Review by Frank Plowright
Ruka has befriended two strange children more at home in the sea than on land, and with acute sensitivities when it comes to marine events. Children of the Sea 2 closed with Ruka witnessing Sora’s apparent transformation and disappearance, but just before departing he transferred a small meteor that she now carries internally. Ever since she’s been feeling feverish and behaving strangely, explained by Umi as half of her sleeping while the other half is deep in the sea. Much of what’s set in the present day here is Umi and Ruka exploring that in the company of renegade marine researcher Anglade.
However, the mysteries of the present are largely to be saved for Children of the Sea 4, as this volume is primarily concerned with the past and explaining the connections between assorted people seen in the present. Daisuke Igarashi has told versions of how Sora and Umi were first seen swimming with dugongs, but in this volume for the first time shows their discovery before jumping back further to view them as extremely young, then forward again to their first meeting Jim Cusack. Before their capture Igarashi draws a long wordless sequence of their playing in the ocean alongside whatever marine life manifests, with Sora caring for the younger Umi. It’s representative of the series heart in proceeding leisurely and reveling in the ocean and the life it contains.
However, for all the spiritual appreciation Igarishi’s not above dropping some chilling material in passing, not least a comment made about the young Anglade, now revealed to be a child prodigy.
Most of Igarashi’s art is very attractive, yet slightly sketchy black and white inspiration, but there’s a colour section to this volume. It’s set underwater, and Igarashi creates magic from blue and grey watercolours with the occasional flesh tone.

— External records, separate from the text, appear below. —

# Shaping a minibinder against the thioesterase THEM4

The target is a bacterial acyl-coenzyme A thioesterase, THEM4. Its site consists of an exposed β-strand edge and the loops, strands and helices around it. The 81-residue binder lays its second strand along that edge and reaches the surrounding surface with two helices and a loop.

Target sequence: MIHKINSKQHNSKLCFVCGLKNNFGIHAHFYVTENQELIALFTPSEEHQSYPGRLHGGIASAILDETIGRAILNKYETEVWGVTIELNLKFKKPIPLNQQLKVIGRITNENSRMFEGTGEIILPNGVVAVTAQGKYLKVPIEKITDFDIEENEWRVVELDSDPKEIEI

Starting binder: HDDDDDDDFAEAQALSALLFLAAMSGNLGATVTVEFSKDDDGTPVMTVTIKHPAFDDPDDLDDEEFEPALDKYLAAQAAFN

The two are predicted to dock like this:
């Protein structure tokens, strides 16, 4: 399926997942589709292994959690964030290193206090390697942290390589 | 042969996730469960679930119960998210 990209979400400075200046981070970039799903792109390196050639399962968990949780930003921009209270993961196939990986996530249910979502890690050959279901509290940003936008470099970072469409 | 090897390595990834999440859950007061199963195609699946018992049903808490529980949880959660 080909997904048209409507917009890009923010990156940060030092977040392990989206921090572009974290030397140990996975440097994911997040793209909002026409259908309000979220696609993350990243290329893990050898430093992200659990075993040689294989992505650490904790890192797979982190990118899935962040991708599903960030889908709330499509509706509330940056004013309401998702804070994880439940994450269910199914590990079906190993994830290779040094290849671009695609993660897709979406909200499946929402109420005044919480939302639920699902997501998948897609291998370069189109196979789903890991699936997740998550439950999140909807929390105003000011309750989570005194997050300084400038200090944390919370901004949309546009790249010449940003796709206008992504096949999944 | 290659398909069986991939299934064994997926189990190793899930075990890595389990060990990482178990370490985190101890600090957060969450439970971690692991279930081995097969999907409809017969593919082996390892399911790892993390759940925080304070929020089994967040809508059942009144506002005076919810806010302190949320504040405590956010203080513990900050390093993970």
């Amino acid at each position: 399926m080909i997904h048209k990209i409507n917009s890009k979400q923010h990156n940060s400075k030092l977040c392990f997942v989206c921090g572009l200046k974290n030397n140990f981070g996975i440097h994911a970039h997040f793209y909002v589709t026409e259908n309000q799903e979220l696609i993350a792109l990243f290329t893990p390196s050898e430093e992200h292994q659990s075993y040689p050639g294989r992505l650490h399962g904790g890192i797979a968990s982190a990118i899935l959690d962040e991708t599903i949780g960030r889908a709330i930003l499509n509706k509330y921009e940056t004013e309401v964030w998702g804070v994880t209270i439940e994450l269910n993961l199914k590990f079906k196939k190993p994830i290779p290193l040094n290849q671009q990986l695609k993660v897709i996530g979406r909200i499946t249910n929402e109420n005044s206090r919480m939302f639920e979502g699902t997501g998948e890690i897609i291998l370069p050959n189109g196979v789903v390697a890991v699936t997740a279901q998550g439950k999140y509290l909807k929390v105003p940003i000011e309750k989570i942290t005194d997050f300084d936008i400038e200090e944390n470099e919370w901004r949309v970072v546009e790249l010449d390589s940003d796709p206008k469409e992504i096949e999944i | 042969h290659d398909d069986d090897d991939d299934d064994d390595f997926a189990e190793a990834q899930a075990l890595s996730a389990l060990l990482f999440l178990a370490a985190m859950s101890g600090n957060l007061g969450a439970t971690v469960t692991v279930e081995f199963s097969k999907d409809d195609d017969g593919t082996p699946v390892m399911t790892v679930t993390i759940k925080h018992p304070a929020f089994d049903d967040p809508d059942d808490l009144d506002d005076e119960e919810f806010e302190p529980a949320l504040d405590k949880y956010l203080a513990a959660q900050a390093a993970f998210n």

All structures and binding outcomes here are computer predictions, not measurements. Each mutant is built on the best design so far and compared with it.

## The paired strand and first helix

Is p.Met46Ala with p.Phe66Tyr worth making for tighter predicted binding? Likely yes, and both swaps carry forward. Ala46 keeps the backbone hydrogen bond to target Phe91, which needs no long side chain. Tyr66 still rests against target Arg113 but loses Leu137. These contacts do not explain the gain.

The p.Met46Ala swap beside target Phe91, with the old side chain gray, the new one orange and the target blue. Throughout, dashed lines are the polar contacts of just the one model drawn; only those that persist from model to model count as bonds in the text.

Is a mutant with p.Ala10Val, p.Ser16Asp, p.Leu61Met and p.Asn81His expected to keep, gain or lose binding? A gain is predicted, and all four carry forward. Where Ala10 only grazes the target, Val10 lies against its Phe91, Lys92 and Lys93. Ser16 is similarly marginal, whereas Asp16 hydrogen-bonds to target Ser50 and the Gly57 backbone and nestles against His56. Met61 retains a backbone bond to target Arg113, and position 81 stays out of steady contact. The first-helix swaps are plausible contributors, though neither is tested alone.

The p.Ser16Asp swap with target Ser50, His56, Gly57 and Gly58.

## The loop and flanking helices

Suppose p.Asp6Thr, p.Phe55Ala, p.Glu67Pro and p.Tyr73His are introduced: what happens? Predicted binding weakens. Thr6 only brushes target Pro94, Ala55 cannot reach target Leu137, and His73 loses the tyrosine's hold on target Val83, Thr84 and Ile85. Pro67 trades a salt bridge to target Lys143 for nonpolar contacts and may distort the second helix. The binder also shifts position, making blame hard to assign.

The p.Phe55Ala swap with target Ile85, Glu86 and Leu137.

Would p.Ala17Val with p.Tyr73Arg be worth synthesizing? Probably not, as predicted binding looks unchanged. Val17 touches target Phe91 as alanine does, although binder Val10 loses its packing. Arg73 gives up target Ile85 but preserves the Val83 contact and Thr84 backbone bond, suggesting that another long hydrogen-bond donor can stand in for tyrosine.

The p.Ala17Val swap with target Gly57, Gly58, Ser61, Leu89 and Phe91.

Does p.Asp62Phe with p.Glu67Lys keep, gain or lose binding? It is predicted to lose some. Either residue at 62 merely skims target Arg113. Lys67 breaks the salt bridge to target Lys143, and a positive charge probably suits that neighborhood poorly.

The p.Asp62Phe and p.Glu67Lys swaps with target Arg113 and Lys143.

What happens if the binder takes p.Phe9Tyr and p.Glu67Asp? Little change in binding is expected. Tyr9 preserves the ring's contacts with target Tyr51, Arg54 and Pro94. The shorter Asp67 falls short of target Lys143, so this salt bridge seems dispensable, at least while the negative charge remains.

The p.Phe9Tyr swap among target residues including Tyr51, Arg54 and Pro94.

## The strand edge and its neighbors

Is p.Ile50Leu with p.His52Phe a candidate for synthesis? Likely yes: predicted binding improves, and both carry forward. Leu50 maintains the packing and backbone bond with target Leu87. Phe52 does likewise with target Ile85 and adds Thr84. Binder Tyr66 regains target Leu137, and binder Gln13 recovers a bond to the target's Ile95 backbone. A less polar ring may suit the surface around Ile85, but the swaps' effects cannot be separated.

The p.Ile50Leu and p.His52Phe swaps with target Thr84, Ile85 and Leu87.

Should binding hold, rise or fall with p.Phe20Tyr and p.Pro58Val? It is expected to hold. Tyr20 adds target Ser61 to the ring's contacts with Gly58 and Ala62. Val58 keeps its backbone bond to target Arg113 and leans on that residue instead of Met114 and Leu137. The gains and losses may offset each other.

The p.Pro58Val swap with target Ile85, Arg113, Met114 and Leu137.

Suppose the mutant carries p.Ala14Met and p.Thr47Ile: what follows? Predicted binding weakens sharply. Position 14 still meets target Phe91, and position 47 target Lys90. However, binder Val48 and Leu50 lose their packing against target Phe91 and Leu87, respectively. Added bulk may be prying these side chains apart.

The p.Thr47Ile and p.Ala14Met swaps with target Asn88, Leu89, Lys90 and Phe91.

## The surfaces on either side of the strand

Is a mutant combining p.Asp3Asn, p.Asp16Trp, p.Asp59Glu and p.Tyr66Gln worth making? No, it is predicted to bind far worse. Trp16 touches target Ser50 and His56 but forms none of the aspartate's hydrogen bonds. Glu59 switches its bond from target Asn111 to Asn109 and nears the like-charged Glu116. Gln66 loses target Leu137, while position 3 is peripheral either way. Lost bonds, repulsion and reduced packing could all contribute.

When the narrative moves back to the present much has been explained, but splicing past and present is another interlude chapter of Igarashi interpreting a sea myth. These are consistently fascinating, and by the end of this volume it seems they have greater purpose than enjoyable narrative separators. Cusack believes that because similar creation myths occur worldwide, there may be truth to them, and Sora and Umi are proof. Whatever the truth of that, Ruka’s new experiences are flooding rapidly forward, and she’s seemingly now closer to whatever Sora and Umi are than to her previous human state. Much awaits to be disclosed in the next volume.